━━━ Exercise material

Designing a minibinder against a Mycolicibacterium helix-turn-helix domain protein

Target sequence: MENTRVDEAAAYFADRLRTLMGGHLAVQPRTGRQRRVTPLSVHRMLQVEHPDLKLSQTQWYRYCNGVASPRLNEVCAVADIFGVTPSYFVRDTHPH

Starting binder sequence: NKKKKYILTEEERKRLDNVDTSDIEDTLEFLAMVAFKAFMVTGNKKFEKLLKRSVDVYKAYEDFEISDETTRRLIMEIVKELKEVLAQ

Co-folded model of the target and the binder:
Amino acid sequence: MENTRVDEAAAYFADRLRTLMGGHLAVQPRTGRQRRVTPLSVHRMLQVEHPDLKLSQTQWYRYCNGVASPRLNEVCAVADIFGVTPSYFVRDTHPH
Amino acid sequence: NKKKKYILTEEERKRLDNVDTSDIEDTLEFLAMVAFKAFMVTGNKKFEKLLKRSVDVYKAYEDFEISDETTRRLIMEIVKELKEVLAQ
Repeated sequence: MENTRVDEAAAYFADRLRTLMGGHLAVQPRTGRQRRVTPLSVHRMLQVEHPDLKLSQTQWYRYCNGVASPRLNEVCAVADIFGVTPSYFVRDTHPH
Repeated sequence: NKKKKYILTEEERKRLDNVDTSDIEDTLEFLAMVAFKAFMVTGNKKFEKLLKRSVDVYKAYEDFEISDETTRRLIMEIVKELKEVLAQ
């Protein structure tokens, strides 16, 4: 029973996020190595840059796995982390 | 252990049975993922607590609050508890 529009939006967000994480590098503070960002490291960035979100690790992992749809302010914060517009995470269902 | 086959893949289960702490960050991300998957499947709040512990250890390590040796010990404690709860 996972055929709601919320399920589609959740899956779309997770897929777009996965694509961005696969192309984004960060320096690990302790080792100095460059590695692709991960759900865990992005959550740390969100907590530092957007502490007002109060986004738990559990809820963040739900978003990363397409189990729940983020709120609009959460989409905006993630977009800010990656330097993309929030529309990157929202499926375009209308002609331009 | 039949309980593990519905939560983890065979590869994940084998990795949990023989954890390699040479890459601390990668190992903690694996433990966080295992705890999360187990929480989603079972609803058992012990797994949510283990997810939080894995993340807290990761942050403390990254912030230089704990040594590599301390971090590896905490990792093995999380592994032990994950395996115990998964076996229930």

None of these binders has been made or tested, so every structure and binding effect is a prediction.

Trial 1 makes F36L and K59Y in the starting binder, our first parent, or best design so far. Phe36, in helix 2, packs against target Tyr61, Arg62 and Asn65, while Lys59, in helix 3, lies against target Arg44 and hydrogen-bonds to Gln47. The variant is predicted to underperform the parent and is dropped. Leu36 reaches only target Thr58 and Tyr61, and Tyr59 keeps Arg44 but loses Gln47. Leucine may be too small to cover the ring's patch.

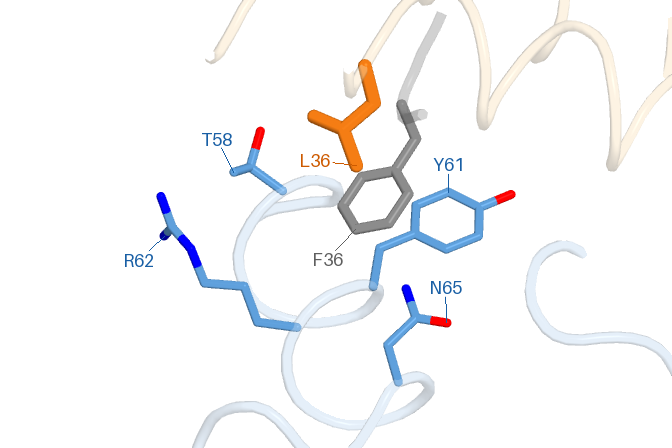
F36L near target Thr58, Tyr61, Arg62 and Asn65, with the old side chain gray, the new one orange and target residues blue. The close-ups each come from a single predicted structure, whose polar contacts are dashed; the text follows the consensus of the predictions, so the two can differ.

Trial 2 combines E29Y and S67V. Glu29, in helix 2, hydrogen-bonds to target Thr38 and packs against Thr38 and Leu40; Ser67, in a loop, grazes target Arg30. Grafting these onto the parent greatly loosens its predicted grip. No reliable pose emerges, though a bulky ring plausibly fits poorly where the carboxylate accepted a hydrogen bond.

━━━━━━
━━━ Exercise material

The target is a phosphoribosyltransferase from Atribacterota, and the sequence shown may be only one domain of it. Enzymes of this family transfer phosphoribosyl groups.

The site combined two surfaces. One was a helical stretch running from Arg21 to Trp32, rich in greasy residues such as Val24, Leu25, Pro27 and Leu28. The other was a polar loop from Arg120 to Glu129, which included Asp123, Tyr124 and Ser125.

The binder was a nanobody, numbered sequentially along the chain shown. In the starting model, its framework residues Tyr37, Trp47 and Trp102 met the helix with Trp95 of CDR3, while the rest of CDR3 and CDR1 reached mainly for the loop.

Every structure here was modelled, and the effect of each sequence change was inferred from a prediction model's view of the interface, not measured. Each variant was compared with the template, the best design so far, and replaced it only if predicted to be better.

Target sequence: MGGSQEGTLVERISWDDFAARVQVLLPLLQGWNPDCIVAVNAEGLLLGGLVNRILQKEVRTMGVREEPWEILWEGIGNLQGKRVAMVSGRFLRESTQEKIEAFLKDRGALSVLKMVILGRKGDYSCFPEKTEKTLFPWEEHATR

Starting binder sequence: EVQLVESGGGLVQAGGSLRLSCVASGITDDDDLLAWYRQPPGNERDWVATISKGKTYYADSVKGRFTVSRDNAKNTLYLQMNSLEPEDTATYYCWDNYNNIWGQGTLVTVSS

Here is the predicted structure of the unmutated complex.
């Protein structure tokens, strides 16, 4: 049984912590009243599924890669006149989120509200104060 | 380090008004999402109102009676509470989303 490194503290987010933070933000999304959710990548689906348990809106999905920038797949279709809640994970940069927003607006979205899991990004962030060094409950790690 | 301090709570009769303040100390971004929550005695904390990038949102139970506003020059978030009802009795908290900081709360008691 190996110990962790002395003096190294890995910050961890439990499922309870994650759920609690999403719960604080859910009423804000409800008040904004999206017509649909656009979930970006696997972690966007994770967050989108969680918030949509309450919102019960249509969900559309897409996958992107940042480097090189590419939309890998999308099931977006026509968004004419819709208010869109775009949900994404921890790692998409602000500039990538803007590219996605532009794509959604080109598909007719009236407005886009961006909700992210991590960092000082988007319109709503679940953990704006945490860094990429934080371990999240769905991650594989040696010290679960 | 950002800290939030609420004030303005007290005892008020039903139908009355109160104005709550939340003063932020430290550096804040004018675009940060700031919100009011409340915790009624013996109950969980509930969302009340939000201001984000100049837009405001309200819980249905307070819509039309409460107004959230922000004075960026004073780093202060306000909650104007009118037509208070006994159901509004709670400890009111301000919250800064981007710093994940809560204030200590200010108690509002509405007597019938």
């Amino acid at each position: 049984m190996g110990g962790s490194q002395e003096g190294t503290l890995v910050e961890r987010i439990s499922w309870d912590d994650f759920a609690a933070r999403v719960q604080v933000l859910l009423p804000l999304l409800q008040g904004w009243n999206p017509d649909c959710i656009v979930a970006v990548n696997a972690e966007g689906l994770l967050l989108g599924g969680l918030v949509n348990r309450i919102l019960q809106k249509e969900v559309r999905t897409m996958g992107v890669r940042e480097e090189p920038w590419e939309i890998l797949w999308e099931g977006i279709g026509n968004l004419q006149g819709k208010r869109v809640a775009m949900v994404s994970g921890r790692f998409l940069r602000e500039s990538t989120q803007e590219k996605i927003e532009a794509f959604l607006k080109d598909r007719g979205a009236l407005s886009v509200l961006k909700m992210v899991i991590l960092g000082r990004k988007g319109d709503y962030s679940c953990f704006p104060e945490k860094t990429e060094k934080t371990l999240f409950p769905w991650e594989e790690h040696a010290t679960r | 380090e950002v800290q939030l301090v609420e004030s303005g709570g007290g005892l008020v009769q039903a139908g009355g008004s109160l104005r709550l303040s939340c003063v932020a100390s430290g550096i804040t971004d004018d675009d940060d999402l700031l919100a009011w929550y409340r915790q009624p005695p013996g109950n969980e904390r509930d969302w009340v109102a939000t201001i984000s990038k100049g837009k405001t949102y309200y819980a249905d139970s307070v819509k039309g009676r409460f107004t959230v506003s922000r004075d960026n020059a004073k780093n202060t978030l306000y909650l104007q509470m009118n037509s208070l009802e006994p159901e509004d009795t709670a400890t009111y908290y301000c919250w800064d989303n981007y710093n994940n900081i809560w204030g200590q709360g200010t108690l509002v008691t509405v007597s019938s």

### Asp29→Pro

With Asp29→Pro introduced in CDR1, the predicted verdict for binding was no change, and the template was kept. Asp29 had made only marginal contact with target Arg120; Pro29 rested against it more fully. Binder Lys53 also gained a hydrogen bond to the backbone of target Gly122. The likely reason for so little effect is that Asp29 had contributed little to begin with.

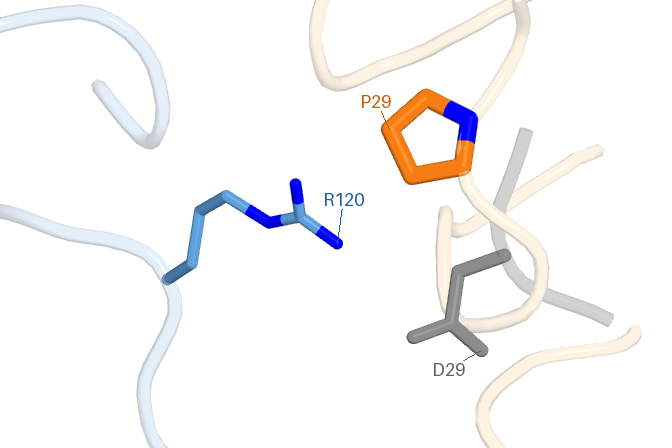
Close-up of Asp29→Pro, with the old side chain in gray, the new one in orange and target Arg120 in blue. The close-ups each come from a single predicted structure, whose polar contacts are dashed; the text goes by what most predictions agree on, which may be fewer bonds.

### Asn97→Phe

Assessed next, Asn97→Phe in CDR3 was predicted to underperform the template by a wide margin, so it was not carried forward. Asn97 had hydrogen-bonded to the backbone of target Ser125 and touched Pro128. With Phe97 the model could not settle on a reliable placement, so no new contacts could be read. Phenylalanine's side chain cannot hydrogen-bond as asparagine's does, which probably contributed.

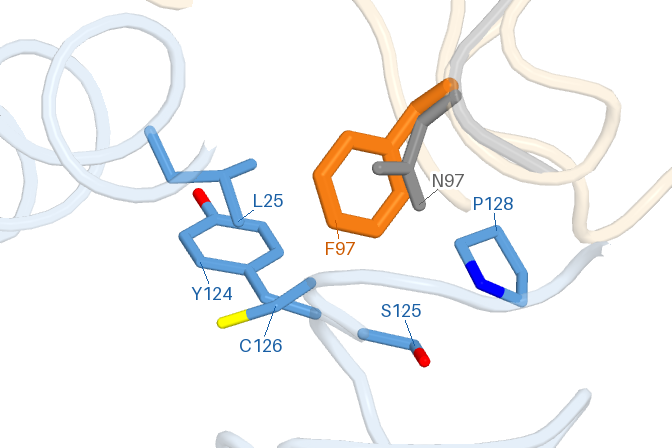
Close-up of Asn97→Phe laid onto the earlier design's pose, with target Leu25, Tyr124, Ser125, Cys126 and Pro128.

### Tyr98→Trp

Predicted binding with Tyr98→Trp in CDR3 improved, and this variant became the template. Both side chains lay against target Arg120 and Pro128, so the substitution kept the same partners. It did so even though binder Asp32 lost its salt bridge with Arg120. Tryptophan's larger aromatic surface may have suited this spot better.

━━━━━━
━━━ Exercise material

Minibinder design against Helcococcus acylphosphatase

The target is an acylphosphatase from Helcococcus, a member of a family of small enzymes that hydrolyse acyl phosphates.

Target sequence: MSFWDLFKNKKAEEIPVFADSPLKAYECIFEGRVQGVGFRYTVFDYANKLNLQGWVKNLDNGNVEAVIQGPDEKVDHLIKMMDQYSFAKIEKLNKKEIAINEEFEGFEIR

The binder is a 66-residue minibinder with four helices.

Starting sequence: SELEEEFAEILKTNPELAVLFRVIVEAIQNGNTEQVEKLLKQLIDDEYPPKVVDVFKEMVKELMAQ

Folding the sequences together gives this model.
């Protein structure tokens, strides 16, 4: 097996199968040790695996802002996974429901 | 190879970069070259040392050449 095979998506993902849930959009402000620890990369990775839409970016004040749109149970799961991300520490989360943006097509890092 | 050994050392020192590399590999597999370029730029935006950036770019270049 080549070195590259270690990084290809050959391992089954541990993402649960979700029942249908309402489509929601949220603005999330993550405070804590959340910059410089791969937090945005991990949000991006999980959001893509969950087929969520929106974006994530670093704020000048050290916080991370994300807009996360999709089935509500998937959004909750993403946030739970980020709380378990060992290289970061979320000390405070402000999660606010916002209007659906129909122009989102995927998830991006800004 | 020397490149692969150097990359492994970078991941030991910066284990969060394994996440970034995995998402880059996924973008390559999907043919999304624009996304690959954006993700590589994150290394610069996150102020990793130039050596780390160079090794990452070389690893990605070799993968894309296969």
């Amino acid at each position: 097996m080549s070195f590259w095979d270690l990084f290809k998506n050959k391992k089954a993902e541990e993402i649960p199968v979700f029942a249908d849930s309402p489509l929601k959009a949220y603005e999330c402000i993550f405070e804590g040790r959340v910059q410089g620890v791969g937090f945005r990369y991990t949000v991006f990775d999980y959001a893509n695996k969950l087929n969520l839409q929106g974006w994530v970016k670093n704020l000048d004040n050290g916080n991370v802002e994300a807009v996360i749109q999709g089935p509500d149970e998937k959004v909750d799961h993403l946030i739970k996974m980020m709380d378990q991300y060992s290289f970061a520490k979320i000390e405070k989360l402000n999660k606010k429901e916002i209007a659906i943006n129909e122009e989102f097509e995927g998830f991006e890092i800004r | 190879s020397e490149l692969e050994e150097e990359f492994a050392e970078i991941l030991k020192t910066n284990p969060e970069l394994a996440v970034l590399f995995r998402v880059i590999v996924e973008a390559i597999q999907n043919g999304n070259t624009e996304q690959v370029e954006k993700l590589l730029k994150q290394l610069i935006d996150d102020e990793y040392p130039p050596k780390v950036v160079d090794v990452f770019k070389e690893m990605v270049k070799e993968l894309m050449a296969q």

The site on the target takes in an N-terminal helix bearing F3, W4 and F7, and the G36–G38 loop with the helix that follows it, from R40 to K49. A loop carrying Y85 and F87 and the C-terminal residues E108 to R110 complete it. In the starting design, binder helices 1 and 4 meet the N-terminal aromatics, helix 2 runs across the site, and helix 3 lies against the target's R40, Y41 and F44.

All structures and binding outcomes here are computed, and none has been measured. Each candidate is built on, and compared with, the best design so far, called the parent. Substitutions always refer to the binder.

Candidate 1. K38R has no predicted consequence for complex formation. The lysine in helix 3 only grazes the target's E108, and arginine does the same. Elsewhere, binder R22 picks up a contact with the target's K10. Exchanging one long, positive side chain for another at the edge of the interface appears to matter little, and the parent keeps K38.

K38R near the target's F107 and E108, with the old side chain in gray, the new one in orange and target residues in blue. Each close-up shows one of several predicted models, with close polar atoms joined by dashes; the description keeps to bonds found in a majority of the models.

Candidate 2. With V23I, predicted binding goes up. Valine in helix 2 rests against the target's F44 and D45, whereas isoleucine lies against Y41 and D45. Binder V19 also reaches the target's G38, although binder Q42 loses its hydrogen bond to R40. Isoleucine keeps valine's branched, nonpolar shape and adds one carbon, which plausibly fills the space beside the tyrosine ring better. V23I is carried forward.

━━━━━━

§ What you have to do: If a line in the records has the word "measured", copy that line.

§ Answer to the exercise:
Every structure here was modelled, and the effect of each sequence change was inferred from a prediction model's view of the interface, not measured. Each variant was compared with the template, the best design so far, and replaced it only if predicted to be better.
All structures and binding outcomes here are computed, and none has been measured. Each candidate is built on, and compared with, the best design so far, called the parent. Substitutions always refer to the binder.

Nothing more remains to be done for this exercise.